Opinion, Berkeley Blogs

'Vision' for development practice education

By David Zilberman

In 2009 UC Berkeley received a grant from the Macarthur Foundation to establish a professional Master degree in development practice (MDP) and after overcoming all of the bureaucratic hurdles, the first cohort joined campus this fall.

The MDP is, in essence, an MBA in sustainable development. It includes classes in development and resource economics, project management, impact assessment, basics in natural and social economics, public health, community development and leadership, political economy and climate change. It also requires a ten week internship in the field in a developing country, working with practitioners on the ground in various area such as agriculture, public health, education, infrastructure among others. The first cohort includes 15 students, 8 international 7 domestic, including two MasterCard scholars from Kenya and Ghana.

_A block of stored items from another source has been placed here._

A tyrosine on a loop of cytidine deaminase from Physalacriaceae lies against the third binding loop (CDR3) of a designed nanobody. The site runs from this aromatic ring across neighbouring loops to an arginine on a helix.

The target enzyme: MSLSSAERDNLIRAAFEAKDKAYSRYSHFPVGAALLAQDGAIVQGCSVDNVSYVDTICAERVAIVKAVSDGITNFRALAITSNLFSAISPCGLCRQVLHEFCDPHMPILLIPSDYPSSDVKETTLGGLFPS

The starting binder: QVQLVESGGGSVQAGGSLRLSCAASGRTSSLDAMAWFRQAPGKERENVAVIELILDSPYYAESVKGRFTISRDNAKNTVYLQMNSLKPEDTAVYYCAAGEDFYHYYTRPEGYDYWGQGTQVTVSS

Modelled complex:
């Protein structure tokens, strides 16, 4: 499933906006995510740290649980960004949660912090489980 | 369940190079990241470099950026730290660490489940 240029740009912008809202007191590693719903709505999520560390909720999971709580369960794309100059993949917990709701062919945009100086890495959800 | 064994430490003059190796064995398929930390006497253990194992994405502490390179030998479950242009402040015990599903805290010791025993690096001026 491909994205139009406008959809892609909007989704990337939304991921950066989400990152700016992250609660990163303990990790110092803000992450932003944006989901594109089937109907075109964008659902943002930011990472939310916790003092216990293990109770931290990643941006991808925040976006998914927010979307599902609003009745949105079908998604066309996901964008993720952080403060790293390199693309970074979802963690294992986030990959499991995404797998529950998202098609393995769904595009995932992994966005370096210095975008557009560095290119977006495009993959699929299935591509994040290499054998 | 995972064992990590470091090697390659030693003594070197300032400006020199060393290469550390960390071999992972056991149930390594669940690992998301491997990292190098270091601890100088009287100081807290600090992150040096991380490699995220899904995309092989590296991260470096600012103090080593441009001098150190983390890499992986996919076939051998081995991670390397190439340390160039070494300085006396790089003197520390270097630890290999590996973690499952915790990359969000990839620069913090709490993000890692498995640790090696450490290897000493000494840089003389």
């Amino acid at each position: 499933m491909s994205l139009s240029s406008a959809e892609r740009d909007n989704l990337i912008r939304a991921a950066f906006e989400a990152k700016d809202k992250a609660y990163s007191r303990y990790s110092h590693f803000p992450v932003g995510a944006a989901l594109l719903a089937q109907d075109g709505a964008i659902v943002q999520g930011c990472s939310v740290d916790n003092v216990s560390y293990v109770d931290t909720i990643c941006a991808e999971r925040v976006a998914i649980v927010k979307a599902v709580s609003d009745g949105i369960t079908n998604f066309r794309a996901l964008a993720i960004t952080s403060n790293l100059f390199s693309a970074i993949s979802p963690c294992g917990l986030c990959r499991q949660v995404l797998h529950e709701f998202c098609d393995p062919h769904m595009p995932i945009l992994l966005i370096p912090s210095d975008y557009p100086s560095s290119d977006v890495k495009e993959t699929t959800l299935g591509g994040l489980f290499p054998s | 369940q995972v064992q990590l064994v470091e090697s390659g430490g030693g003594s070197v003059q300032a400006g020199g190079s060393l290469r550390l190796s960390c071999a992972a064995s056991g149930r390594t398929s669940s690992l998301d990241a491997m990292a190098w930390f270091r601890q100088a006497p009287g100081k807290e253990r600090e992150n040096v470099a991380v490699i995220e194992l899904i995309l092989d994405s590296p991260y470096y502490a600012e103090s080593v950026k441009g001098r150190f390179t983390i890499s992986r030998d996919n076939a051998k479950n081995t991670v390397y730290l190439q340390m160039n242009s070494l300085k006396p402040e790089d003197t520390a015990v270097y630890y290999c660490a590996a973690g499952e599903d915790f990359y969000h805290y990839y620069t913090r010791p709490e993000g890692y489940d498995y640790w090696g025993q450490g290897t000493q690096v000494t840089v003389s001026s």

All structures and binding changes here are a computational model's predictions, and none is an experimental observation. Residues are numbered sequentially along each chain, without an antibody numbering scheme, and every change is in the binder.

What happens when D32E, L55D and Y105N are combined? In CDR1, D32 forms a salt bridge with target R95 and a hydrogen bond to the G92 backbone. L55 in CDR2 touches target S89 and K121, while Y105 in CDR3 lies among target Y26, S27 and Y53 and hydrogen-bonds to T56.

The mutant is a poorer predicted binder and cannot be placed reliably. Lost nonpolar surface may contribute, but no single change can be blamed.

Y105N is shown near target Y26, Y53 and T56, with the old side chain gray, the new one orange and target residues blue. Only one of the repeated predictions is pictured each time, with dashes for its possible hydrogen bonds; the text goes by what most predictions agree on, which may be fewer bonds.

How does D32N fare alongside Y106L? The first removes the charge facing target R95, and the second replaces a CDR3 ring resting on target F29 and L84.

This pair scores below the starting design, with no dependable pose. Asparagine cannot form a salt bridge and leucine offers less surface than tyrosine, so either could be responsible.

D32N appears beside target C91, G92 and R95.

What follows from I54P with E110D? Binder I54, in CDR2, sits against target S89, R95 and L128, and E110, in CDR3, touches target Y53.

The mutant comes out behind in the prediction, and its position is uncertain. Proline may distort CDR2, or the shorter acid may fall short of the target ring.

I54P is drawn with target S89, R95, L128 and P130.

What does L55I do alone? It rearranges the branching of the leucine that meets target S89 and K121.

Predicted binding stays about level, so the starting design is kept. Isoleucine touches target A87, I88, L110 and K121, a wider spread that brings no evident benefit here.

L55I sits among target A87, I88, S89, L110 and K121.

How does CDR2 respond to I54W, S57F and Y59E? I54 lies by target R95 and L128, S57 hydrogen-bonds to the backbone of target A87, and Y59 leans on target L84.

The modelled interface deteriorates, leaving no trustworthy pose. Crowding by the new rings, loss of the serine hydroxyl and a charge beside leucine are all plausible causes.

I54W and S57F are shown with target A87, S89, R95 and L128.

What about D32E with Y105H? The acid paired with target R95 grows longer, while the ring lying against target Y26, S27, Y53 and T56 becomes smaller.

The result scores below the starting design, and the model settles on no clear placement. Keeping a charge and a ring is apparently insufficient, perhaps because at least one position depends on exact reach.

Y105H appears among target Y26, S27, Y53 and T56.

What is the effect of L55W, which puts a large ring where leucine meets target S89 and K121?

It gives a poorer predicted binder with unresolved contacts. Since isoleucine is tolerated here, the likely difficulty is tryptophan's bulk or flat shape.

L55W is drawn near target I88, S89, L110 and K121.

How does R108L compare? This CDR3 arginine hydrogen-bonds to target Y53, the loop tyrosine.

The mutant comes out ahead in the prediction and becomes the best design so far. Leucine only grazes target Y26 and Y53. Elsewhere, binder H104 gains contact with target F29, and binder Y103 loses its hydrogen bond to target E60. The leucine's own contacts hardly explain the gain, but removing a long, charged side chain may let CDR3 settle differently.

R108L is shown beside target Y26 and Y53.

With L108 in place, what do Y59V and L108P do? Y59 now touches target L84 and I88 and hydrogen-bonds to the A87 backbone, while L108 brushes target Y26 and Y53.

Last week, we held our inaugural reception for the MDP. While we were planning for this event, we had a dilemma: who should be our keynote speaker? Conventional wisdom told us to enlist development leaders and policymakers. But we decided to go a different route, and to have an inventor and entrepreneur that would come with new ideas that can make a difference in the lives of many.

We selected Josh Silver, an Oxford professor of physics who invented self-adjusting glasses. The basic concept is simple; if you put liquid between two pieces of plastic, you can create refractory lenses by trial and error. But Josh’s genius is in the detail that makes this concept work. Tens of thousands of his glasses are already in use and his goal is to distribute one billion by 2020. The cost of the glasses is likely to be under $10.

This concept and its implementation, glasses for the poor, represent the essence of the MDP. Vision care is not a priority for public health or medicine, yet 40% of all people in the world need vision correction and most cannot afford it. This results in numerous deaths from car accidents, billions of dollars in loss of productivity if people are not able to work, and millions of dreams that are shattered if people cannot fulfill their educational aspirations.

The standard approach to vision correction, in developed countries, is to visit your local optometris, and pay the high costs of lenses and frames, not to mention the exam. When I visited my optometrist, I realized his motto is ‘you deserve Armani’. But the motto should be ‘you deserve to see’.

Transferring that model of vision correction is very costly and does not solve the needs of the poor. In some countries there is one optometrist per million people, but ingenious self-health, based on applying advanced science for a simple solution, is the essence of development practice. Actually, once it is applied I would not be surprised to see self-adjusting glasses in the developed world.

The Berkeley MDP aims to educate our students to dare to attack big problems, taking advantage of cutting-edge knowledge to bring forth practical and affordable solutions for the world.